I think that's one that you and Ashley, the holder of the world record with Oxford Nanopore Technologies, has to answer. And in terms of their accuracy, it's impressive, but it is only 92% of the genome, and it's all short. So it's single-point mutations. So I said in my presentation, 25% of unmapped, hard-to-diagnose diseases are not going to be unraveled. They're fairly and squarely competing with the legacy systems. And we are doing our best to be on the other end of the spectrum, providing high definition, full content, 100% of the genome. So it's quite hard to make an apples-to-oranges comparison. And they will be challenging to short-read legacy systems, but we think our highly differentiated positioning means it's less of an impact to us.

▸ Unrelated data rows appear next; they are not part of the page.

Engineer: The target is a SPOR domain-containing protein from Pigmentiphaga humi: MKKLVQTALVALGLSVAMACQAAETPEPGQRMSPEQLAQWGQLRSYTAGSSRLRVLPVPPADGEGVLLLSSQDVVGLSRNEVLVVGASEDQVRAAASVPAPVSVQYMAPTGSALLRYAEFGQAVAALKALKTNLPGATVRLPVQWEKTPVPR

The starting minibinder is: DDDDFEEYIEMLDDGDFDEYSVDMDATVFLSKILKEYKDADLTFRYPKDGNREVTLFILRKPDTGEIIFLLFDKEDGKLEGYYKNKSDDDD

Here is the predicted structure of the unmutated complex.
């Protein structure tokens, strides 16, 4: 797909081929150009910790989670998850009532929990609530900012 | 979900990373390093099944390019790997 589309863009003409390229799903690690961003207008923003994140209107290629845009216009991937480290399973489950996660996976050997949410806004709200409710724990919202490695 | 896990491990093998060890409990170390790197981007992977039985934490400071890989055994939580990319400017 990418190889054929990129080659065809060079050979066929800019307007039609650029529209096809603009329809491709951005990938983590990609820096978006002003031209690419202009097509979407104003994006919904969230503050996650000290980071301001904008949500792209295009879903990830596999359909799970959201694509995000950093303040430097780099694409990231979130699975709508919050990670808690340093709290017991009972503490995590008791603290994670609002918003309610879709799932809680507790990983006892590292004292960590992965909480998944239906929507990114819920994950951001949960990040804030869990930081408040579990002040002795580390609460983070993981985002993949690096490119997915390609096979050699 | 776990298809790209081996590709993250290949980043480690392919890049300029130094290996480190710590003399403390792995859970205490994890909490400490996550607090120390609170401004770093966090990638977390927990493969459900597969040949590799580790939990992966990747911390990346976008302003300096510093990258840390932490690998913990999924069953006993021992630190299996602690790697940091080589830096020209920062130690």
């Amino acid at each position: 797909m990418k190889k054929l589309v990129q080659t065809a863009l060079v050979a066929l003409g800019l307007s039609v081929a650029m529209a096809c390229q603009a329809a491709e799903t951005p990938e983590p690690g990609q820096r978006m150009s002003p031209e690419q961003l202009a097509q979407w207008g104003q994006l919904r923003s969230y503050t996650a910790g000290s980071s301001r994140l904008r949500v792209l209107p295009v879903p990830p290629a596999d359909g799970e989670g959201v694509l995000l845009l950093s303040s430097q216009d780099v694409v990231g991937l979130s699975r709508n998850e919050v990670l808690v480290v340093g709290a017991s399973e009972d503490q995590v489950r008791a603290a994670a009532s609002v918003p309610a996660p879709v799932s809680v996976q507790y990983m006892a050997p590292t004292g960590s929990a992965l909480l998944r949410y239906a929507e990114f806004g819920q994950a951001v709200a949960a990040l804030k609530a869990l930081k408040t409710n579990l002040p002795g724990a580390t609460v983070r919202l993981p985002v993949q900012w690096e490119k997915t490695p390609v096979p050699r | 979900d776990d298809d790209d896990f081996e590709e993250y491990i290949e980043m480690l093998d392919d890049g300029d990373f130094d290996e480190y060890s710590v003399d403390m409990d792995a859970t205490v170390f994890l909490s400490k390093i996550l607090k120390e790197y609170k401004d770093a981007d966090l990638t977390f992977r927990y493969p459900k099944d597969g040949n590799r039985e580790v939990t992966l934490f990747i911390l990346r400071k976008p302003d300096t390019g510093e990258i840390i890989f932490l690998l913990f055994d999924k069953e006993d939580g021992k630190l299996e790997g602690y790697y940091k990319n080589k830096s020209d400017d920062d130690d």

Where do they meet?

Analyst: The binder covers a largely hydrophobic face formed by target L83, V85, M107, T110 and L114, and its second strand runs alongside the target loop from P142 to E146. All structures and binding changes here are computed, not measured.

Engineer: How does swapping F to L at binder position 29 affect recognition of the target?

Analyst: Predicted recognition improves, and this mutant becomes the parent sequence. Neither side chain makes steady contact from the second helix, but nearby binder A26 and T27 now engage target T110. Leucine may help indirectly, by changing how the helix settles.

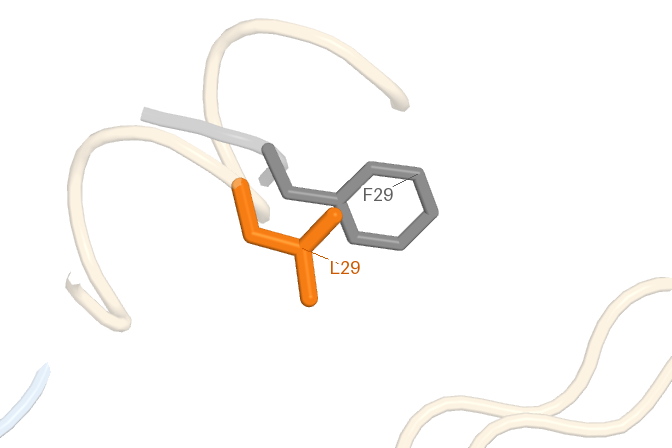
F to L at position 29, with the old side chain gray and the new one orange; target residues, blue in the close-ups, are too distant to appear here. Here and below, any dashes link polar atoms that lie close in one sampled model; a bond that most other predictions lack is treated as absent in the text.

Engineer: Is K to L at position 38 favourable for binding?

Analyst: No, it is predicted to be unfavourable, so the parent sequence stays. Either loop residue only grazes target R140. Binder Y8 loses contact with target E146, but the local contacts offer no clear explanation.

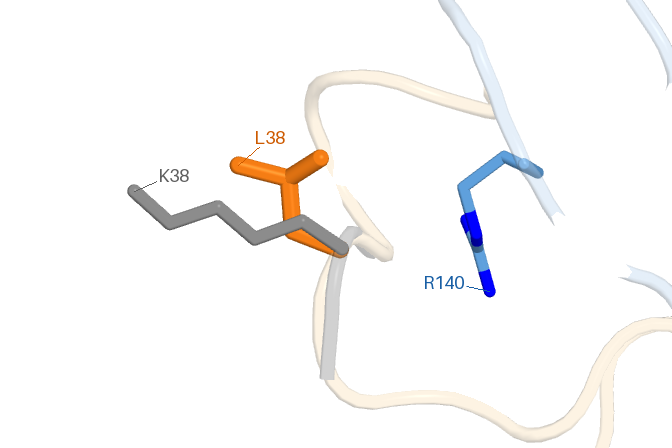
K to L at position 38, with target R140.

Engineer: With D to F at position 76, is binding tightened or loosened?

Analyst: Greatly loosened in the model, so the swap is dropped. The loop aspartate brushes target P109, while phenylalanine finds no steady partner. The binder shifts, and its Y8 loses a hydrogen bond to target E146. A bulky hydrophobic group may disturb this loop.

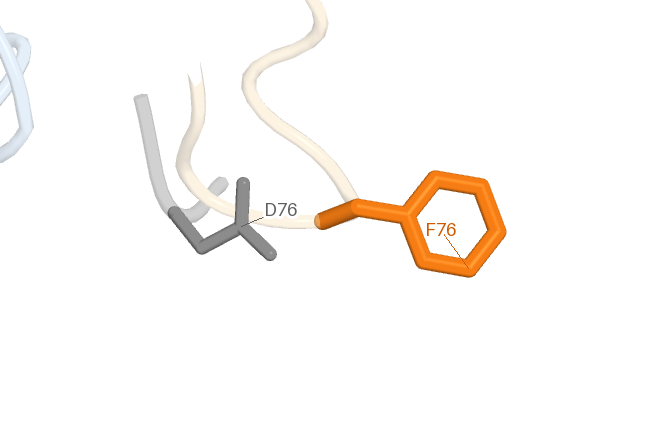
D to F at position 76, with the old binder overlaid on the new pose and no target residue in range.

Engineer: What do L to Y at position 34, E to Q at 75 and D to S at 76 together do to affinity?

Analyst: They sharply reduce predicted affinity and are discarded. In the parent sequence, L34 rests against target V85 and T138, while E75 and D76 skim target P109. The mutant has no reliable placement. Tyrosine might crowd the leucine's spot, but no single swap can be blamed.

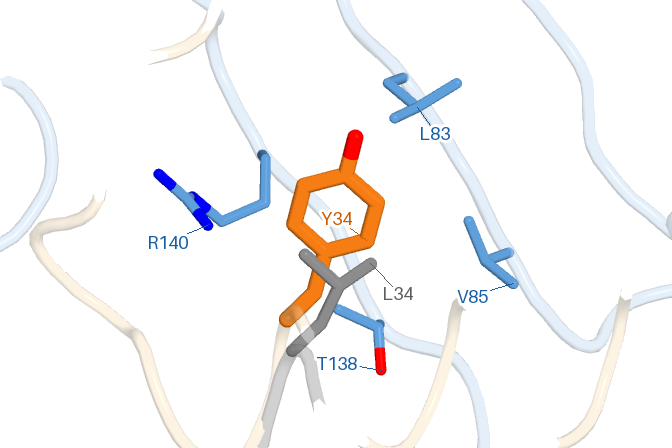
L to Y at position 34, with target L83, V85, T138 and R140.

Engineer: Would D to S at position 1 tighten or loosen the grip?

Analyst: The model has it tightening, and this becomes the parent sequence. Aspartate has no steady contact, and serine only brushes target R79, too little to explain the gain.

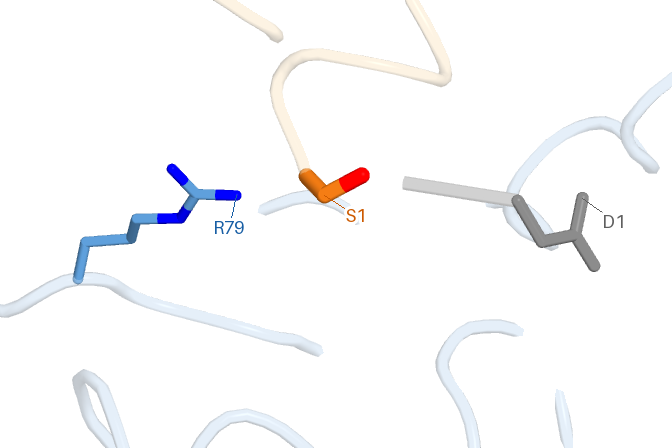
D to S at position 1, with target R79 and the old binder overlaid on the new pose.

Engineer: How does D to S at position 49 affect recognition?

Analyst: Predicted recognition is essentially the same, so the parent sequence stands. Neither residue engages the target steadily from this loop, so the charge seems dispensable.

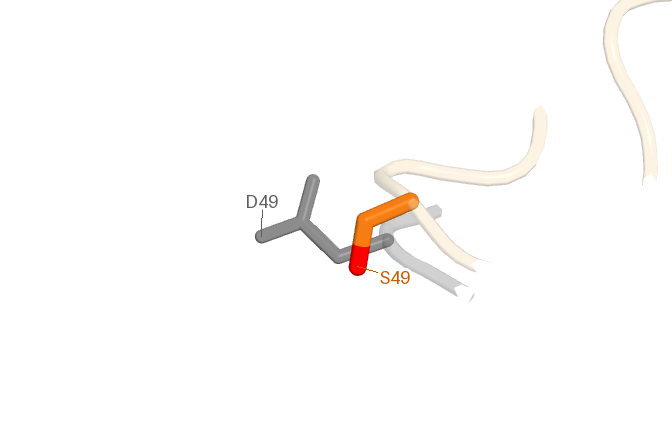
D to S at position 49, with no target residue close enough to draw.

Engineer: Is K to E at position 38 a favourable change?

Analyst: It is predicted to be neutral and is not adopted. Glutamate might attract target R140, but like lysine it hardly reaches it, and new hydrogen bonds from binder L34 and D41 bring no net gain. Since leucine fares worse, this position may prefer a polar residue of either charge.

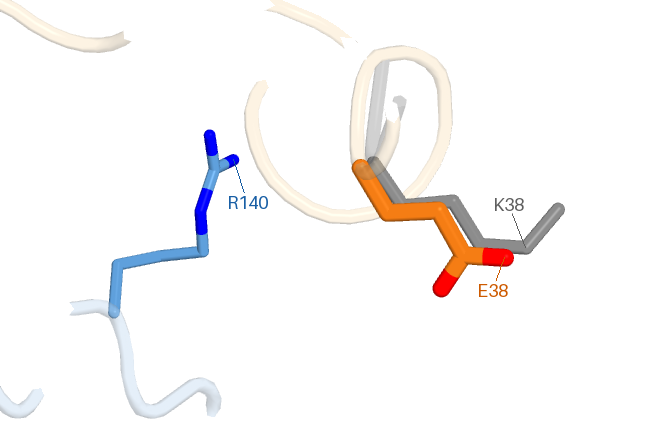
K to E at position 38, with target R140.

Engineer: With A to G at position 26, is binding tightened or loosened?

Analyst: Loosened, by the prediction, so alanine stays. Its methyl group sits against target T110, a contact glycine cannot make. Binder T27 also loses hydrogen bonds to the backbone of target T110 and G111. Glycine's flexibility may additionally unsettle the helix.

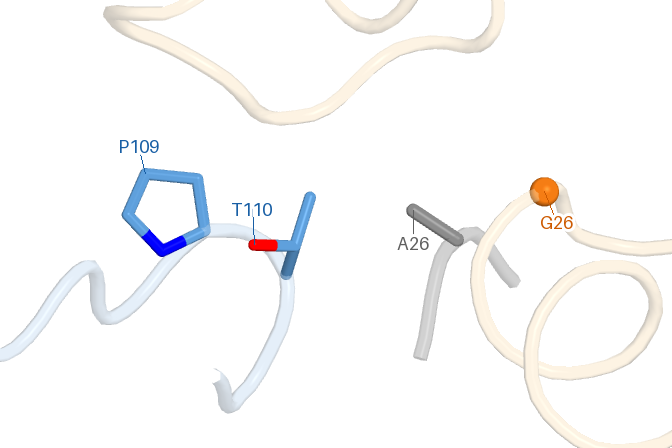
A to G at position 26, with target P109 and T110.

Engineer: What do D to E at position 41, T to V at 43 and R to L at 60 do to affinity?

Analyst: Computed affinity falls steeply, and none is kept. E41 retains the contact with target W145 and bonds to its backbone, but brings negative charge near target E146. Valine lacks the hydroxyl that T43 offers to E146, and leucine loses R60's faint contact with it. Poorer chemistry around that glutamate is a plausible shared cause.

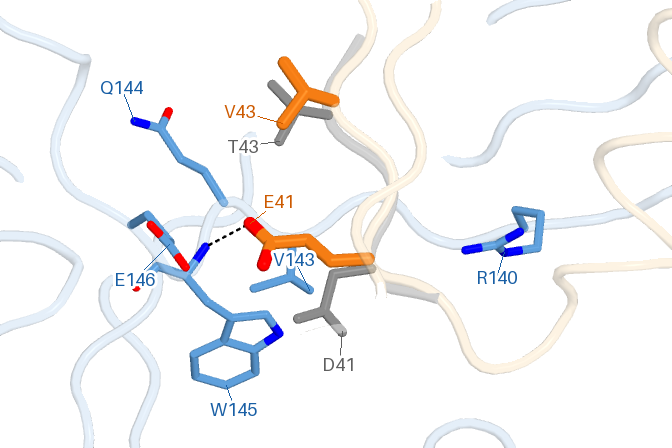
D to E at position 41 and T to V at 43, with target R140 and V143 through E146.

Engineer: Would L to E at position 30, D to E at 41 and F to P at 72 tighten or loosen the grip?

Thank you. There are no further questions. Handing back over to Gordon for closing remarks.
Thanks, everyone.
I think we feel that we are well positioned and poised to really build on our 2024 applied end market applications, particularly we've talked about biopharma, but with applied industrial, more to come beyond plasmid sequencing, taking business off of legacy Sanger sequencing. In the clinical side, we continue to make progress. That is a medium to long-term revenue generator, but nevertheless, good steady progress. And you will hear more about these applied end-to-end workflows and partnerships in the second half of the year. And given the NIH funding crisis, and I don't think that's too strong a word because that's what it is right now when we talk to customers, it will focus us to ever increasingly go for those applied end market workflows.
The focus and the rebasing of the staff and the cost cutting we've put in place really speaks to that increased focus on getting to EBITDA break even in 2027 and then cash net positive in 2028. I'd like to thank you all for your time this morning. Thanks, everyone.